[Records excerpted from a collection]
++++++++
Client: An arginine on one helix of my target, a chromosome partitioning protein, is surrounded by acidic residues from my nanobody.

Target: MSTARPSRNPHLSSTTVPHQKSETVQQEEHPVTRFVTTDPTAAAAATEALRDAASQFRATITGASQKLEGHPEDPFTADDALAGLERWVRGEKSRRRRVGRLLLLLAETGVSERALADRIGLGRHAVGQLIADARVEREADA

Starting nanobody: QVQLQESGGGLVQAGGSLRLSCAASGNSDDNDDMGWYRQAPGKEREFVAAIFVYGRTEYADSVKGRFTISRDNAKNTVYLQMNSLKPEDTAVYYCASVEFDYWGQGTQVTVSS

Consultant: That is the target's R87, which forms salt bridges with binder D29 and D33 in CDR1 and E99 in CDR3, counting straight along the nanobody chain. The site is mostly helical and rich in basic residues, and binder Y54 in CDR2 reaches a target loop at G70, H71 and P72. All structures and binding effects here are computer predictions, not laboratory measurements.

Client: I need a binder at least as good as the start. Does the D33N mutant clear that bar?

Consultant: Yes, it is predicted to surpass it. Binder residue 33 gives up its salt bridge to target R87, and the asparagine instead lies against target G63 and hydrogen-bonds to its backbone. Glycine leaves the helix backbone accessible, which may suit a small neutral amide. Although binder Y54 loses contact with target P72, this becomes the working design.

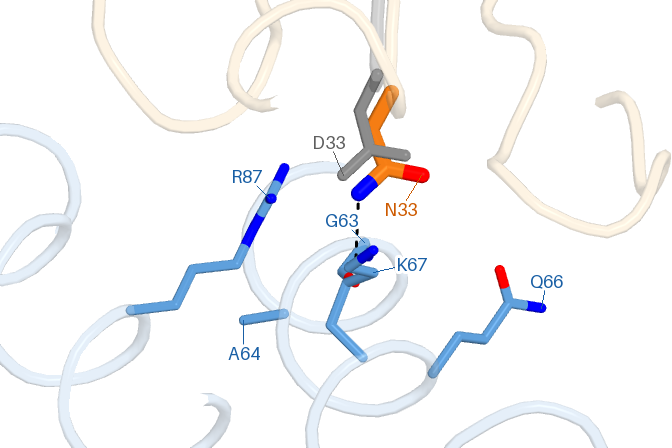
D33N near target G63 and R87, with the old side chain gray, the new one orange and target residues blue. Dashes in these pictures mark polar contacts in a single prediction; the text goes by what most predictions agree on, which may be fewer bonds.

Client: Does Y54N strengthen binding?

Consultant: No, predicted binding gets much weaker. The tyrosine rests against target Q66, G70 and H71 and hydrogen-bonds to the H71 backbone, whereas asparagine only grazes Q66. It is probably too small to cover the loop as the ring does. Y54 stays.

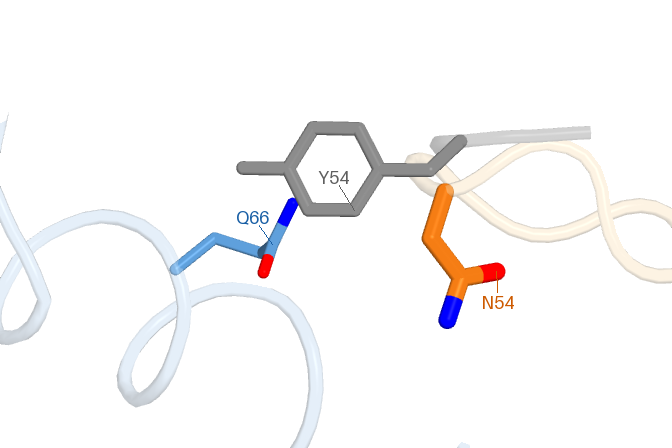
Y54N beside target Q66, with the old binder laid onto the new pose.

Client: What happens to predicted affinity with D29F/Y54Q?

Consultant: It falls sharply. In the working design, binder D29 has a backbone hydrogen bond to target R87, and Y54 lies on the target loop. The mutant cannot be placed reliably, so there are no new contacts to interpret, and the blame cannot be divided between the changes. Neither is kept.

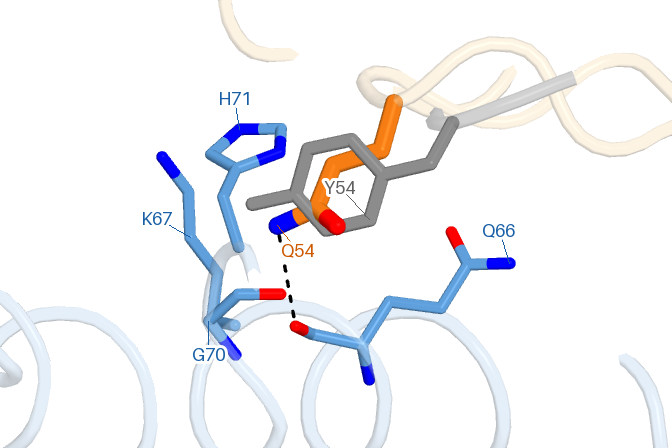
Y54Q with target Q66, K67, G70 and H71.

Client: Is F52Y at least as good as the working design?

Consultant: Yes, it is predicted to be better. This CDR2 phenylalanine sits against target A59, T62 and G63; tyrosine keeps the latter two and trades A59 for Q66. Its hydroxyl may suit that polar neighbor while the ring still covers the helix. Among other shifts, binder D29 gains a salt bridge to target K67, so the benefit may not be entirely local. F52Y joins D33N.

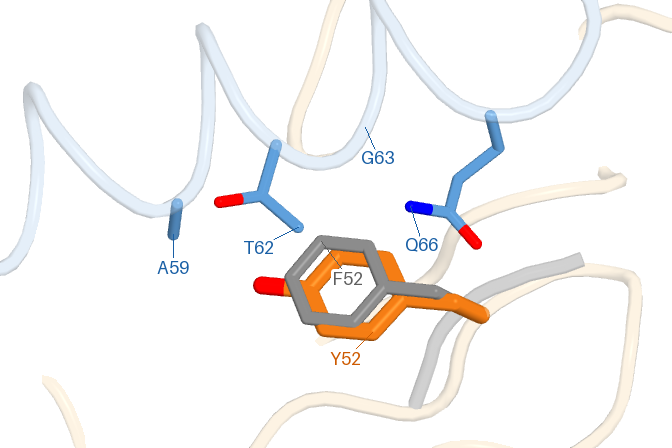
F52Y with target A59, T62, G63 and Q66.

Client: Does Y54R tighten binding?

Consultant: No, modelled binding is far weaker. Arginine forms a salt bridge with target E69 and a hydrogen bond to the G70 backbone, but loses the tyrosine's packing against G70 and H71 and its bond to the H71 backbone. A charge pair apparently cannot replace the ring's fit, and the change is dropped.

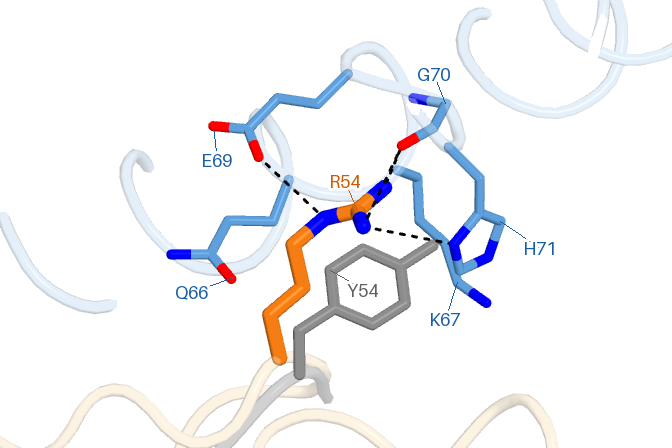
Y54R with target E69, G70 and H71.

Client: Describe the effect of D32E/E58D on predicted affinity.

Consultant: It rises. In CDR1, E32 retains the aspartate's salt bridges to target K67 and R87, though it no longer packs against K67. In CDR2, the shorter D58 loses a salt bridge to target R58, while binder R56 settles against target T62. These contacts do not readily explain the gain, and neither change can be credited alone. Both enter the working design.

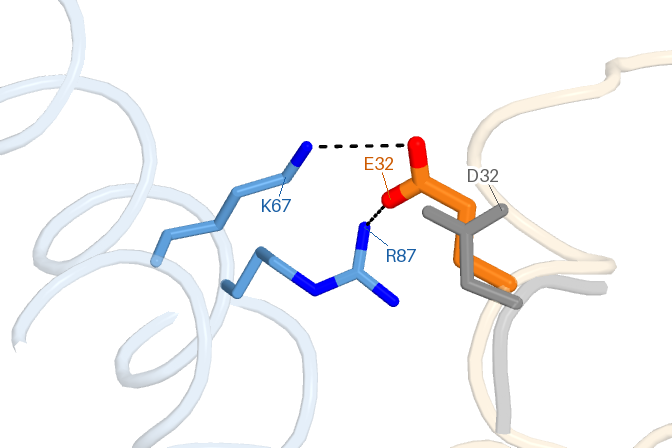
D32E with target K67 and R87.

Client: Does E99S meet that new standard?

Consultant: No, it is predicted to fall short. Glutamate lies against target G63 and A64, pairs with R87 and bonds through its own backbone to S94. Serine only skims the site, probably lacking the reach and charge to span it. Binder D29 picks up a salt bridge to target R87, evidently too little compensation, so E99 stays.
++++++++
▶ EXERCISE
Look for the string "affinity" in the data above and return every line that has it.

▶ EXPECTED OUTPUT
Client: What happens to predicted affinity with D29F/Y54Q?
Client: Describe the effect of D32E/E58D on predicted affinity.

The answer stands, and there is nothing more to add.